When I was 5 I used to lay my head down to my brother´s belly to listen to his bowels´ sounds / I now believe many if not every child does this/, but somehow these sounds made me picture the bowels looking like a big nice juicy slice of water melon. Today I am a doctor and sometimes when I am listening to peoples´ bowels sounds with a sthetoscope I recall the picture and have to smile and they don´t have a clue why.
P.S.1: This is another story - but you wouldn´t believe, what many grown people think of what human body looks like and functions inside - this could be a topic for another great site like this.
P.S.2: Excuse my English, I´m not a native speaker.
When I was little I used to worry excessively. My mom told me that if I kept worrying so much I would get a "hole" in my stomach (meaning a tumor). I then began to worry even more about my belly button opening up and people being able to see all my insides.
I thought that the "guts" were an actual organ. I imagined them as a mass of orange and yellow stringy stuff.
I used to think when I was little that you had three *tubes* in your mouth... one for solid food, one for liquid and one for breathing!
I used to believe that I could take any zipper(my grandmother kept some at her house), put it around my arm(or other body part), and zip it off. All I got from this was a lot of bruises on my arms, my legs, and parts I'd rather not mention.
As a kid, my Mom and Aunt would make fun of me and sing this song about how I had a freckle on my butt. I hated this stupid freckle, and would lay in bed at night and worry about how embarrassed I would be when I finally grew up, got married and had to be naked in front of my husband. I sincerely belived that he would be totally grossed out by my butt freckle.
i used to believe that all humans had small clear-colored sacks in their throats filled with blue tear-shaped drops. for each kiss given that day, you would lose one drop. if you used all 12 drops in one day, you would never be able to replenish them for the next day--thereby becoming eternally unkissable!
I used to think we had two brains, and they were long thin bones inside your head that dripped blood
top belief!
When i was 5, i went to the dentist and they found 2 cavaties and i had to get caps...i was clueless what they were but i imagined those plastic soda bottle caps on my teeth and thought how uncomfortable that would be!

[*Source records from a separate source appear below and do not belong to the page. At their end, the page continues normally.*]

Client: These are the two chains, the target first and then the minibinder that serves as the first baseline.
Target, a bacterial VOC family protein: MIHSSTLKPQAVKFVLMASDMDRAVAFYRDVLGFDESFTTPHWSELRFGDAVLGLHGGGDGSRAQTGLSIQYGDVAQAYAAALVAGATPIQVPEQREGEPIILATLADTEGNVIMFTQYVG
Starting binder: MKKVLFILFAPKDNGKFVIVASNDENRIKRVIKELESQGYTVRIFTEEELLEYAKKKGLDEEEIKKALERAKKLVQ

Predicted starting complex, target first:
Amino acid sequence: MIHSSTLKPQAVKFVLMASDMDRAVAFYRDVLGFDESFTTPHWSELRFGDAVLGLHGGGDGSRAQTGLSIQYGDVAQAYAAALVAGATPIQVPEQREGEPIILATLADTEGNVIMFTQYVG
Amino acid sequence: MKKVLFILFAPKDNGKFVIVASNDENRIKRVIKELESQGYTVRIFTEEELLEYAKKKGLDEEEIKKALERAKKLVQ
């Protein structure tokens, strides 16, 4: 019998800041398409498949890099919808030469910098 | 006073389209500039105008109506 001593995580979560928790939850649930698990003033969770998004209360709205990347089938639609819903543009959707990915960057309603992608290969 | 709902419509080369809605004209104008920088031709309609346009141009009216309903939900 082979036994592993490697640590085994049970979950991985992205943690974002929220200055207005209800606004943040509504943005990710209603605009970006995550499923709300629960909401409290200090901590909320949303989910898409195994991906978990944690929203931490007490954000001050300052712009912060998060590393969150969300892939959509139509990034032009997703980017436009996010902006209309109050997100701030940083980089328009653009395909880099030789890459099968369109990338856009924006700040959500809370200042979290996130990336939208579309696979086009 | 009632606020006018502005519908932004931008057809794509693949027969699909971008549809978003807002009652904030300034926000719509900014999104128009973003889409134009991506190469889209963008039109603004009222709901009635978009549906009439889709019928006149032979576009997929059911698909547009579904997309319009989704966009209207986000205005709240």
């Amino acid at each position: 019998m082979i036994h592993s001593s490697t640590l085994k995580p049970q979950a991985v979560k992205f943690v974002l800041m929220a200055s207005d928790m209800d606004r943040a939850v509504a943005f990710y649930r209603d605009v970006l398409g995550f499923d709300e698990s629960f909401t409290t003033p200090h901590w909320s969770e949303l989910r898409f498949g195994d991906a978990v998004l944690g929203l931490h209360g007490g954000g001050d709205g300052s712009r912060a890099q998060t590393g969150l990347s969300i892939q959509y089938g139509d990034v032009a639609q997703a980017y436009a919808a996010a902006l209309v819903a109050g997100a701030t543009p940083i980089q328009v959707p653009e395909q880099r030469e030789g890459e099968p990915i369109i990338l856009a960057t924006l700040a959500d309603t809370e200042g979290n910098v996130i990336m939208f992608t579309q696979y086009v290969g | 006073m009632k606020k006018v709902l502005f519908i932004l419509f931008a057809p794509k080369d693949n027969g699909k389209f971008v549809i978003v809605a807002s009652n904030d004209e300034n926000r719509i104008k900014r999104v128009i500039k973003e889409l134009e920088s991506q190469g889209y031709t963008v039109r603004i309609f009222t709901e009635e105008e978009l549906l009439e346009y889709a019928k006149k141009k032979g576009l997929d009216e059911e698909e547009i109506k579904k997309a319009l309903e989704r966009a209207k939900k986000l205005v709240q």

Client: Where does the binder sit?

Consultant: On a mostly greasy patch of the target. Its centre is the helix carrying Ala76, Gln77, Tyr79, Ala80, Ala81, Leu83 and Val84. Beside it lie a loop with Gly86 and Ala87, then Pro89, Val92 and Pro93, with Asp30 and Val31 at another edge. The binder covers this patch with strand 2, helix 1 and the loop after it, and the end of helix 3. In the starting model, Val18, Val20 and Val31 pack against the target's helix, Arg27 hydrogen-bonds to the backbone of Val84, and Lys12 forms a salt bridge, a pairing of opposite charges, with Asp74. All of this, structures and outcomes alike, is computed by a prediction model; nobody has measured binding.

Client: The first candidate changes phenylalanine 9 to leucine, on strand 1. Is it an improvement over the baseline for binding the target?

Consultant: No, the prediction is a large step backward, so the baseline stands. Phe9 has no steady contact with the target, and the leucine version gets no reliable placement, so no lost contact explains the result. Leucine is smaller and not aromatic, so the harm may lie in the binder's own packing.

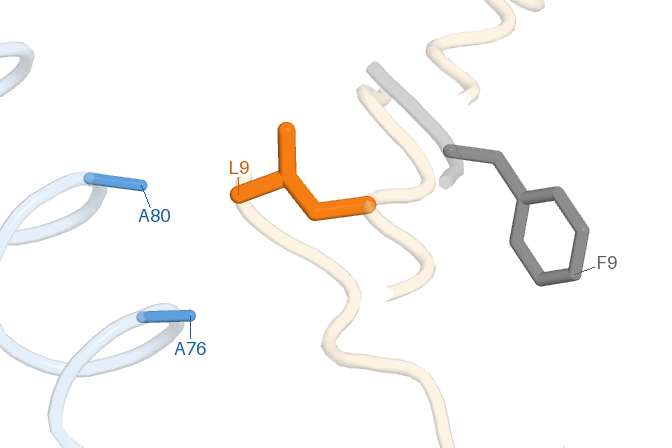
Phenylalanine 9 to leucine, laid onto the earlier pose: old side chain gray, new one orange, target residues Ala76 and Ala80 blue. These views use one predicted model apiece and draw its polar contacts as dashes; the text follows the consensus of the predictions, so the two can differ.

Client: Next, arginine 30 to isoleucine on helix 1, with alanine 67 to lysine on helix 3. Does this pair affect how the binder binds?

when i was little my dad used to tell me to cut my fingernails or tonails well i hated it and i said that it hurts. so to make me cut my nails my dad would telll me i would turn green if i didnt cut them and i would get a disease i bellivedd this until i was 12 im 23 now.
When i was a younin i used to think that because my cousin had a false tooth (it got knocked out somhow and he's only 2 years older then me), both my parents have false teeth and the thought that all old people had false teeth, i thought i was doomed to a life of having false teeth. I thought that any day now all my teeth would fall out and i'd have to spend the rest of my life with false ones.
My mom has Restless Legs. Well me and my friend thought it was just some term she made up and we laughed and laughed and laughed about it...because we thought it wasnt real and she was joking. We still laugh about it. I saw a commercial on TV for Restless Leg Syndrome (RLS), and i accused her if making the commercial up to convince me and my friend, i dont REALLY think she did though. Well, maybe...
I used to think that doctors added plastic to your face in plastic surgery.